## Brief
Exactly and only the lines below from the one containing "4. Valine was" down to the one containing "8. The binder" are wanted, both included; please exclude every picture.

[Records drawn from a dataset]
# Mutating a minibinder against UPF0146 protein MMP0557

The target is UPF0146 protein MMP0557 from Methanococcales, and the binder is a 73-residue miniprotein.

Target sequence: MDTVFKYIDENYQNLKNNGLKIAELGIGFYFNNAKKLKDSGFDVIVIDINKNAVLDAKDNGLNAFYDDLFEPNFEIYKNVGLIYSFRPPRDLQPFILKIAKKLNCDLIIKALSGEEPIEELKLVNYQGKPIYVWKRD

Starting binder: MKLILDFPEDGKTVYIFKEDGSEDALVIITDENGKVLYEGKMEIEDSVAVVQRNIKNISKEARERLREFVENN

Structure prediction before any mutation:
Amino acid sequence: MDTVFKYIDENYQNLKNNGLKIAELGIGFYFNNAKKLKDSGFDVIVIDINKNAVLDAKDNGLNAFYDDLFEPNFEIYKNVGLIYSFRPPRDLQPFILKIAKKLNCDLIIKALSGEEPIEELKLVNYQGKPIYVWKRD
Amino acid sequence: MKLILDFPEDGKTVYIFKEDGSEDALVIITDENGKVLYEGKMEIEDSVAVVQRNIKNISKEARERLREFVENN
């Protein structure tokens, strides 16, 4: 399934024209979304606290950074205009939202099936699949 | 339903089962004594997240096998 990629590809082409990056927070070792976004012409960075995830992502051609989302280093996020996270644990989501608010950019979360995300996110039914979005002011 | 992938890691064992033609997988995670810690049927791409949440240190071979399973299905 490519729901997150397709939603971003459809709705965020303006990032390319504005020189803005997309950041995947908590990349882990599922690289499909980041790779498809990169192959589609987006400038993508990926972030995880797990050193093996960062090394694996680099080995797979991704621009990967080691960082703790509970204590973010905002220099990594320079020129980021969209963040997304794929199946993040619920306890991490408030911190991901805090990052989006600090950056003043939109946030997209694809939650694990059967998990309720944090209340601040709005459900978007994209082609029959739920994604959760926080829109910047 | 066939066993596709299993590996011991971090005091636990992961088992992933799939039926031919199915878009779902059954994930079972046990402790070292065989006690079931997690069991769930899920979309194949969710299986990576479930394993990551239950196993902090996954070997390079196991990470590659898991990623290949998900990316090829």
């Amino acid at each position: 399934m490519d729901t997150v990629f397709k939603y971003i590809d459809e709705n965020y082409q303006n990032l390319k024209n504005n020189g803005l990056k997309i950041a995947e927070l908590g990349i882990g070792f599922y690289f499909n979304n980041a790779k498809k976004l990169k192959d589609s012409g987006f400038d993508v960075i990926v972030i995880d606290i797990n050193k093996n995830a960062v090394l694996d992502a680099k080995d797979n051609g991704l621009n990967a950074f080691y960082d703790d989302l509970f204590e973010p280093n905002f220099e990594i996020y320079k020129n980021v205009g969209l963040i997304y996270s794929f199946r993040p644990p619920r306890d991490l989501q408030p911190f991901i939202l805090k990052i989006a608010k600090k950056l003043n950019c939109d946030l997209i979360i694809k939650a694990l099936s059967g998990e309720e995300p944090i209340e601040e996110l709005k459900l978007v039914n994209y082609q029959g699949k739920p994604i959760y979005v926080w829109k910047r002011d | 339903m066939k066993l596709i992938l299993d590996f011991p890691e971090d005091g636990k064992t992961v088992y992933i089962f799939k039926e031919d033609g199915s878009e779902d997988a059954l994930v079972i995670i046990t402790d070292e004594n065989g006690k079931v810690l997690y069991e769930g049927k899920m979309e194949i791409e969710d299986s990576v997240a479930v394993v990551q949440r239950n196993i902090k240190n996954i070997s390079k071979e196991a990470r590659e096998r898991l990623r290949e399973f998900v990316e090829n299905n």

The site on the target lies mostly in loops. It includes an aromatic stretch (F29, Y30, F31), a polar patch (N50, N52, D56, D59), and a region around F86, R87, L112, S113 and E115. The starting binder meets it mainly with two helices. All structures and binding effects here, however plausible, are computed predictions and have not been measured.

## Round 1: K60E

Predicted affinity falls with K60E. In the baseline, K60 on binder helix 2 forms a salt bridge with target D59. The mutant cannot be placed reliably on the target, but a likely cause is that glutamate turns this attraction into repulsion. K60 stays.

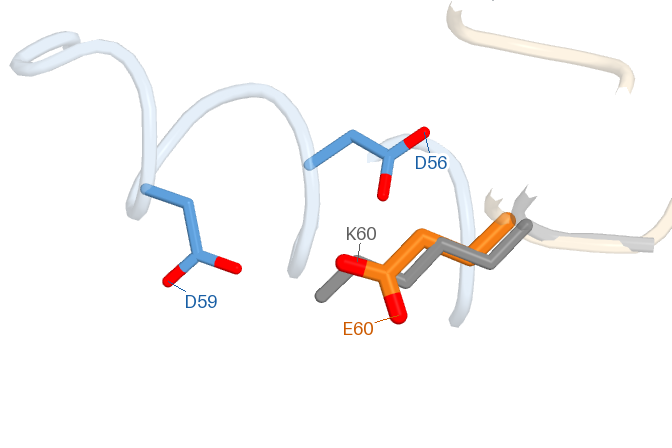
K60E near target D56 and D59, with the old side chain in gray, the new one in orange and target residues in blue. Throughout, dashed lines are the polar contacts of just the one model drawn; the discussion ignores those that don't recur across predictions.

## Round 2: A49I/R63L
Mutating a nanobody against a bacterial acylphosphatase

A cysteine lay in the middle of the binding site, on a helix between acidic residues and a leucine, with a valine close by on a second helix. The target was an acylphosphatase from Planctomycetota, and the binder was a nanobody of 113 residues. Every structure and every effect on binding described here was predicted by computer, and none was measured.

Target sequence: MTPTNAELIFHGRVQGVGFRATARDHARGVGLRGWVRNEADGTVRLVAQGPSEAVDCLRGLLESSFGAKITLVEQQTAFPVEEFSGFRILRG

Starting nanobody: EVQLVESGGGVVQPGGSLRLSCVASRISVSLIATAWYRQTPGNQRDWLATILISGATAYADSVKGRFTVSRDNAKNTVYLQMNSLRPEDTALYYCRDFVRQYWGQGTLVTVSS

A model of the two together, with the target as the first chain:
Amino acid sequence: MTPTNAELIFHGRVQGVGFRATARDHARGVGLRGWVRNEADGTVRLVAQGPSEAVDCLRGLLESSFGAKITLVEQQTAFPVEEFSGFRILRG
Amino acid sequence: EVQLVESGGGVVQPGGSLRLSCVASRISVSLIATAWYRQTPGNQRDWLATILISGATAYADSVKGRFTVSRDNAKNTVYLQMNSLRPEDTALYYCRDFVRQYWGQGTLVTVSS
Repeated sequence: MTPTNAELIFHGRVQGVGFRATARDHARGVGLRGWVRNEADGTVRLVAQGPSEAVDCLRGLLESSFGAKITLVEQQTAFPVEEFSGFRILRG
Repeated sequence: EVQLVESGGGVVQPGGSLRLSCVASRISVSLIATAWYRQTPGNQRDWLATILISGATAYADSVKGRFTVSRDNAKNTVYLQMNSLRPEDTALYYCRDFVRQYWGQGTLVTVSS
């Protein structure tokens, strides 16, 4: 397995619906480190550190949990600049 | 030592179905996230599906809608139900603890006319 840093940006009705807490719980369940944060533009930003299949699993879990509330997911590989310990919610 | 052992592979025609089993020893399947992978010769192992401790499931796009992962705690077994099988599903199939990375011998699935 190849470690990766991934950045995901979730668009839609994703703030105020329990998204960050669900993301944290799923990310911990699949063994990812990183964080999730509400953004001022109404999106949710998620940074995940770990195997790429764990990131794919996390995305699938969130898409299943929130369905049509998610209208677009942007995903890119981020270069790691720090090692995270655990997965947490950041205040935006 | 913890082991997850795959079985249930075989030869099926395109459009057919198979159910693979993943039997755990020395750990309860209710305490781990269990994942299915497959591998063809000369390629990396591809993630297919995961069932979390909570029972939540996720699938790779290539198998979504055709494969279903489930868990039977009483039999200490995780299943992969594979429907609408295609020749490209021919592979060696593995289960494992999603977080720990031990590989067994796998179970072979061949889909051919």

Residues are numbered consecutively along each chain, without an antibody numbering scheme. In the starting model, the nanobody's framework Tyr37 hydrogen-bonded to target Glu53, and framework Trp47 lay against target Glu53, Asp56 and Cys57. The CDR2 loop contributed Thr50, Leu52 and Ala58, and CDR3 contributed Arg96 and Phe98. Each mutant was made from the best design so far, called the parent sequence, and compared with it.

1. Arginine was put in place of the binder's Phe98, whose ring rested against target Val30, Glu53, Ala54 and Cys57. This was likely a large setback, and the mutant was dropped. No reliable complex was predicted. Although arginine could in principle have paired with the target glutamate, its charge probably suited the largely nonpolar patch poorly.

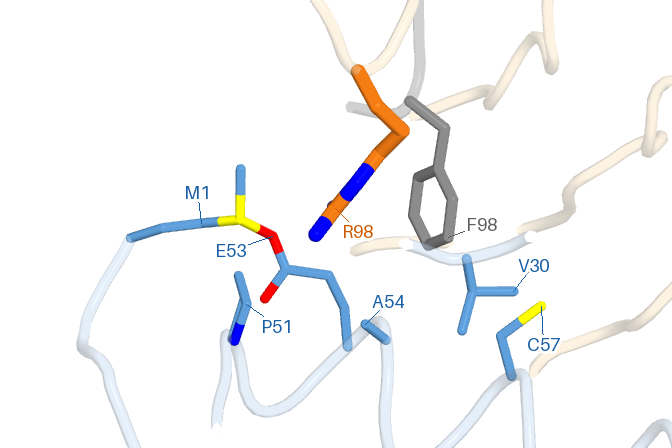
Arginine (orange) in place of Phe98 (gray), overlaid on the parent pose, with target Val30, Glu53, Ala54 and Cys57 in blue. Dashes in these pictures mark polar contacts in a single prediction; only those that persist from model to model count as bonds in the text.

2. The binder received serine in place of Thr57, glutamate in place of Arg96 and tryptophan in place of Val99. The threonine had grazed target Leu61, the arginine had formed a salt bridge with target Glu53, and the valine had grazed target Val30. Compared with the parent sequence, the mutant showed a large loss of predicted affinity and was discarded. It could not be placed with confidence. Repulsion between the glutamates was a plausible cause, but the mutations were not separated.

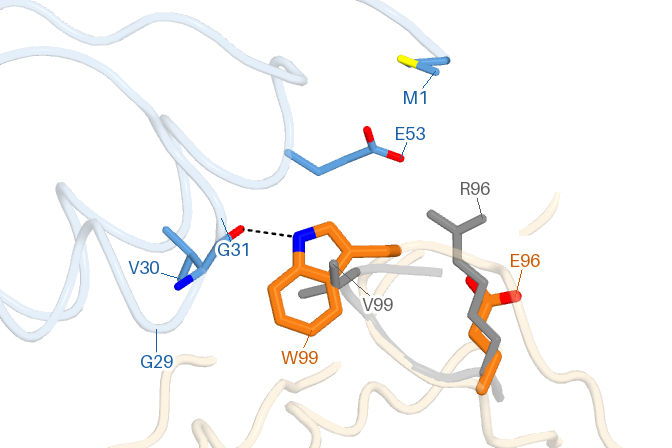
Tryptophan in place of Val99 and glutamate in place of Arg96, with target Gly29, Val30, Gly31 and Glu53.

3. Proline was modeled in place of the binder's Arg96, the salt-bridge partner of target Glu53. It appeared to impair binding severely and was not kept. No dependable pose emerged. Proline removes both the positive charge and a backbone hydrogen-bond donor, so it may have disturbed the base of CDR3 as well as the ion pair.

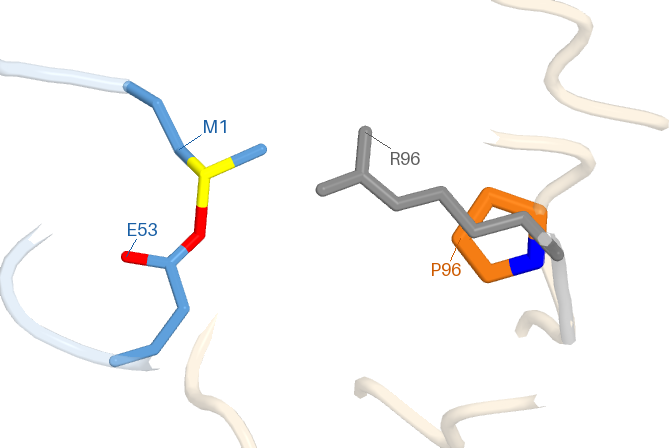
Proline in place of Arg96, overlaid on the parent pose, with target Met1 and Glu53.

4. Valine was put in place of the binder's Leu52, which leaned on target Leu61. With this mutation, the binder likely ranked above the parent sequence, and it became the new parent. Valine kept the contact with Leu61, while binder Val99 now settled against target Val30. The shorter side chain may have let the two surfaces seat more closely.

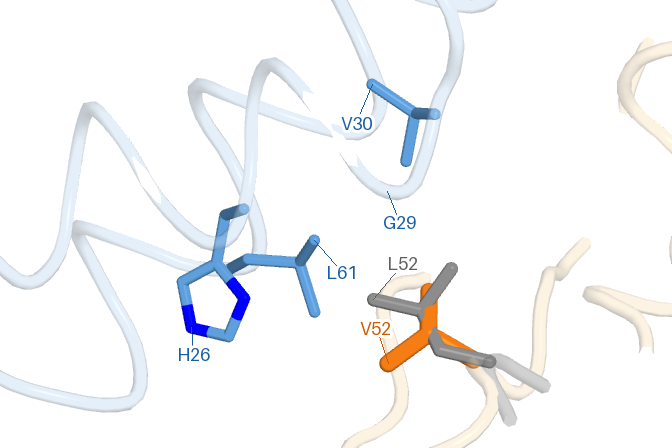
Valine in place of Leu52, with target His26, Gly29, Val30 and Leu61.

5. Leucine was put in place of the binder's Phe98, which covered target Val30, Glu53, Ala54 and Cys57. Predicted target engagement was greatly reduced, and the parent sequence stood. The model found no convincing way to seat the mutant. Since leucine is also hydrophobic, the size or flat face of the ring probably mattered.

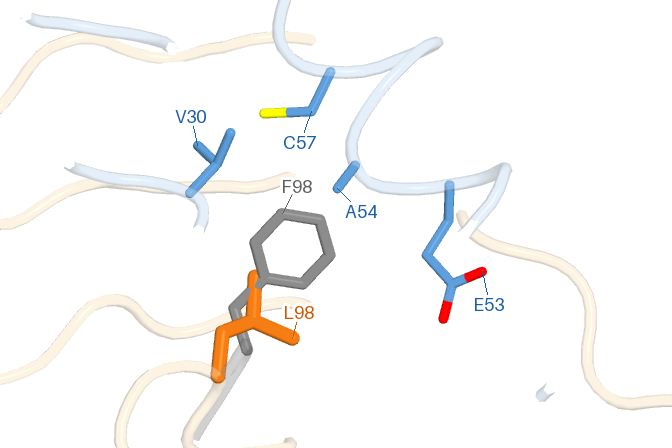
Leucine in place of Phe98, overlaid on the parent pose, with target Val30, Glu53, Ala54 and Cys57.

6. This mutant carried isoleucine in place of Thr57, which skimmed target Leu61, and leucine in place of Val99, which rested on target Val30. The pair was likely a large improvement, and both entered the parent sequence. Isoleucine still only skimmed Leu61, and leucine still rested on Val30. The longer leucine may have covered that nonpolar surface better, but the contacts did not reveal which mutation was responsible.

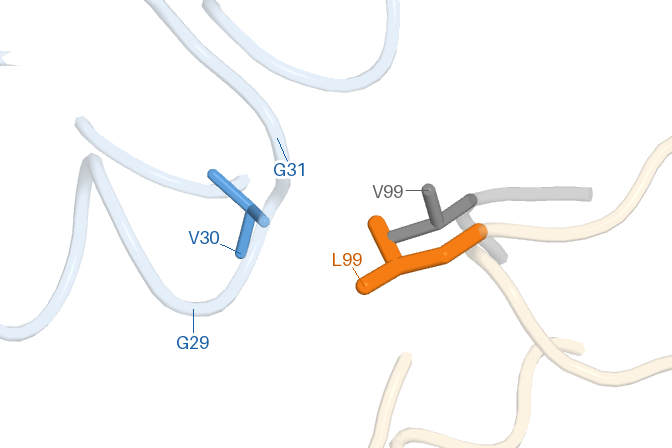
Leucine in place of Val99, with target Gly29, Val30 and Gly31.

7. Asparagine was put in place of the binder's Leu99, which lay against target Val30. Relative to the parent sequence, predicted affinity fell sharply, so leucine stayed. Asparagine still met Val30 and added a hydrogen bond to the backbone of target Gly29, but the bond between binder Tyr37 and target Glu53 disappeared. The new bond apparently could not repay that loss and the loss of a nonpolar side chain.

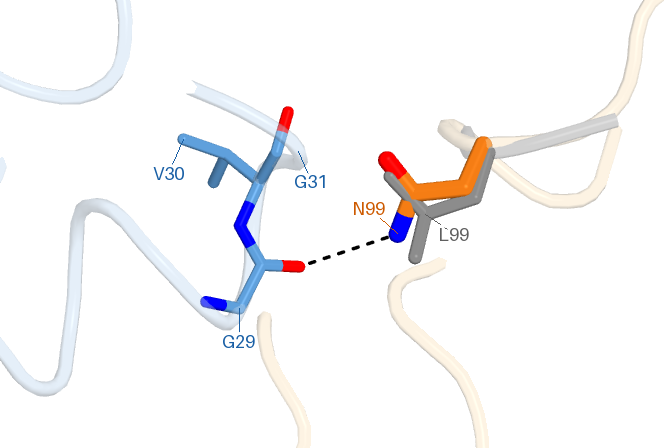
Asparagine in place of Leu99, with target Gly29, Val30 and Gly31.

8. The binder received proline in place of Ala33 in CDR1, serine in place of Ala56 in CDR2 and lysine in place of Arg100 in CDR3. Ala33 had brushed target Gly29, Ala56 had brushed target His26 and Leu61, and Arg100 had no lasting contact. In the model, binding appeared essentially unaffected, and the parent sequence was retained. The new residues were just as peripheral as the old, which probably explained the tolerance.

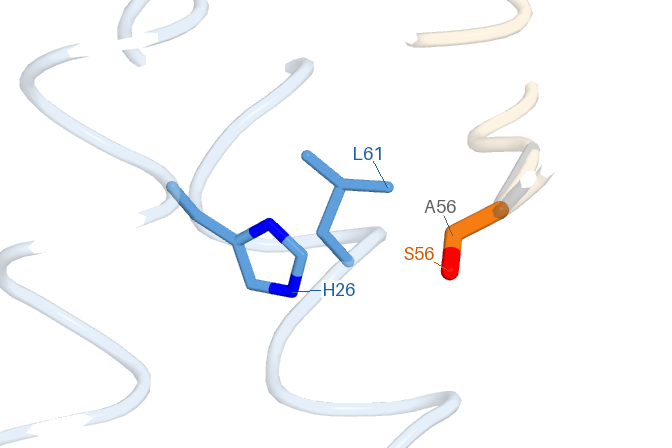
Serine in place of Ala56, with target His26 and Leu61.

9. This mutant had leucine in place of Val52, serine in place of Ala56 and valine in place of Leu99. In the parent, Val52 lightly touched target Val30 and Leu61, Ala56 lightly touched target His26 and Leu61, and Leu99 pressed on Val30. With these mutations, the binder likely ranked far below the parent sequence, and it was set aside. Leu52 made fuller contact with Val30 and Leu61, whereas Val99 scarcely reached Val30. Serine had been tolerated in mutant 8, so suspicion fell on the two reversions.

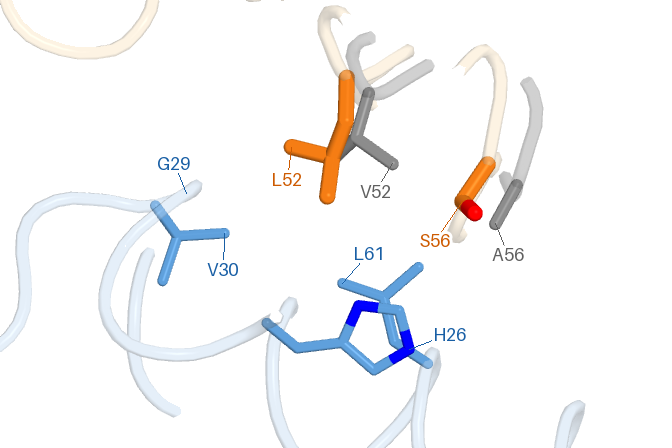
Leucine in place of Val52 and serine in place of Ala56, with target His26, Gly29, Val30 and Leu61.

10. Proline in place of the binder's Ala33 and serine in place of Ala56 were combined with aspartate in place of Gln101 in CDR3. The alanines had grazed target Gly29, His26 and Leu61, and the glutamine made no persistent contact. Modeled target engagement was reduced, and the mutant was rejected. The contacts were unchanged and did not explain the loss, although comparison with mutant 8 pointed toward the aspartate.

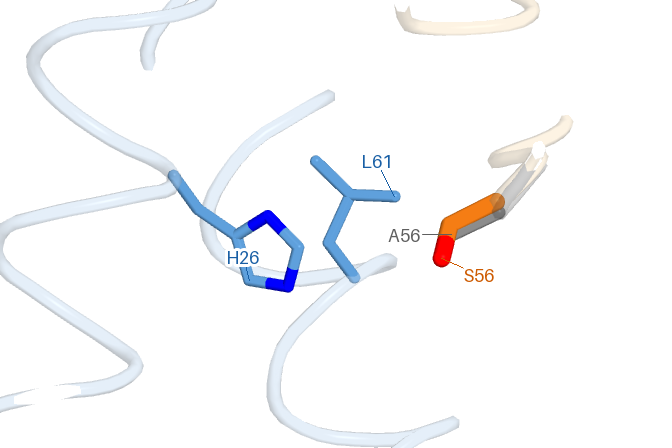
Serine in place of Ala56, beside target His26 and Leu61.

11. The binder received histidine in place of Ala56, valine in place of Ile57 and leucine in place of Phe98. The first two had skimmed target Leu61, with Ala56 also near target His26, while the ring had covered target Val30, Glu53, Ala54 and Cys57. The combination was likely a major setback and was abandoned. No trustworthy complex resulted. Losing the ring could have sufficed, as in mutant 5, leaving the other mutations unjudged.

## Output of the task
4. Valine was put in place of the binder's Leu52, which leaned on target Leu61. With this mutation, the binder likely ranked above the parent sequence, and it became the new parent. Valine kept the contact with Leu61, while binder Val99 now settled against target Val30. The shorter side chain may have let the two surfaces seat more closely.

Valine in place of Leu52, with target His26, Gly29, Val30 and Leu61.

5. Leucine was put in place of the binder's Phe98, which covered target Val30, Glu53, Ala54 and Cys57. Predicted target engagement was greatly reduced, and the parent sequence stood. The model found no convincing way to seat the mutant. Since leucine is also hydrophobic, the size or flat face of the ring probably mattered.

Leucine in place of Phe98, overlaid on the parent pose, with target Val30, Glu53, Ala54 and Cys57.

6. This mutant carried isoleucine in place of Thr57, which skimmed target Leu61, and leucine in place of Val99, which rested on target Val30. The pair was likely a large improvement, and both entered the parent sequence. Isoleucine still only skimmed Leu61, and leucine still rested on Val30. The longer leucine may have covered that nonpolar surface better, but the contacts did not reveal which mutation was responsible.

Leucine in place of Val99, with target Gly29, Val30 and Gly31.

7. Asparagine was put in place of the binder's Leu99, which lay against target Val30. Relative to the parent sequence, predicted affinity fell sharply, so leucine stayed. Asparagine still met Val30 and added a hydrogen bond to the backbone of target Gly29, but the bond between binder Tyr37 and target Glu53 disappeared. The new bond apparently could not repay that loss and the loss of a nonpolar side chain.

Asparagine in place of Leu99, with target Gly29, Val30 and Gly31.

8. The binder received proline in place of Ala33 in CDR1, serine in place of Ala56 in CDR2 and lysine in place of Arg100 in CDR3. Ala33 had brushed target Gly29, Ala56 had brushed target His26 and Leu61, and Arg100 had no lasting contact. In the model, binding appeared essentially unaffected, and the parent sequence was retained. The new residues were just as peripheral as the old, which probably explained the tolerance.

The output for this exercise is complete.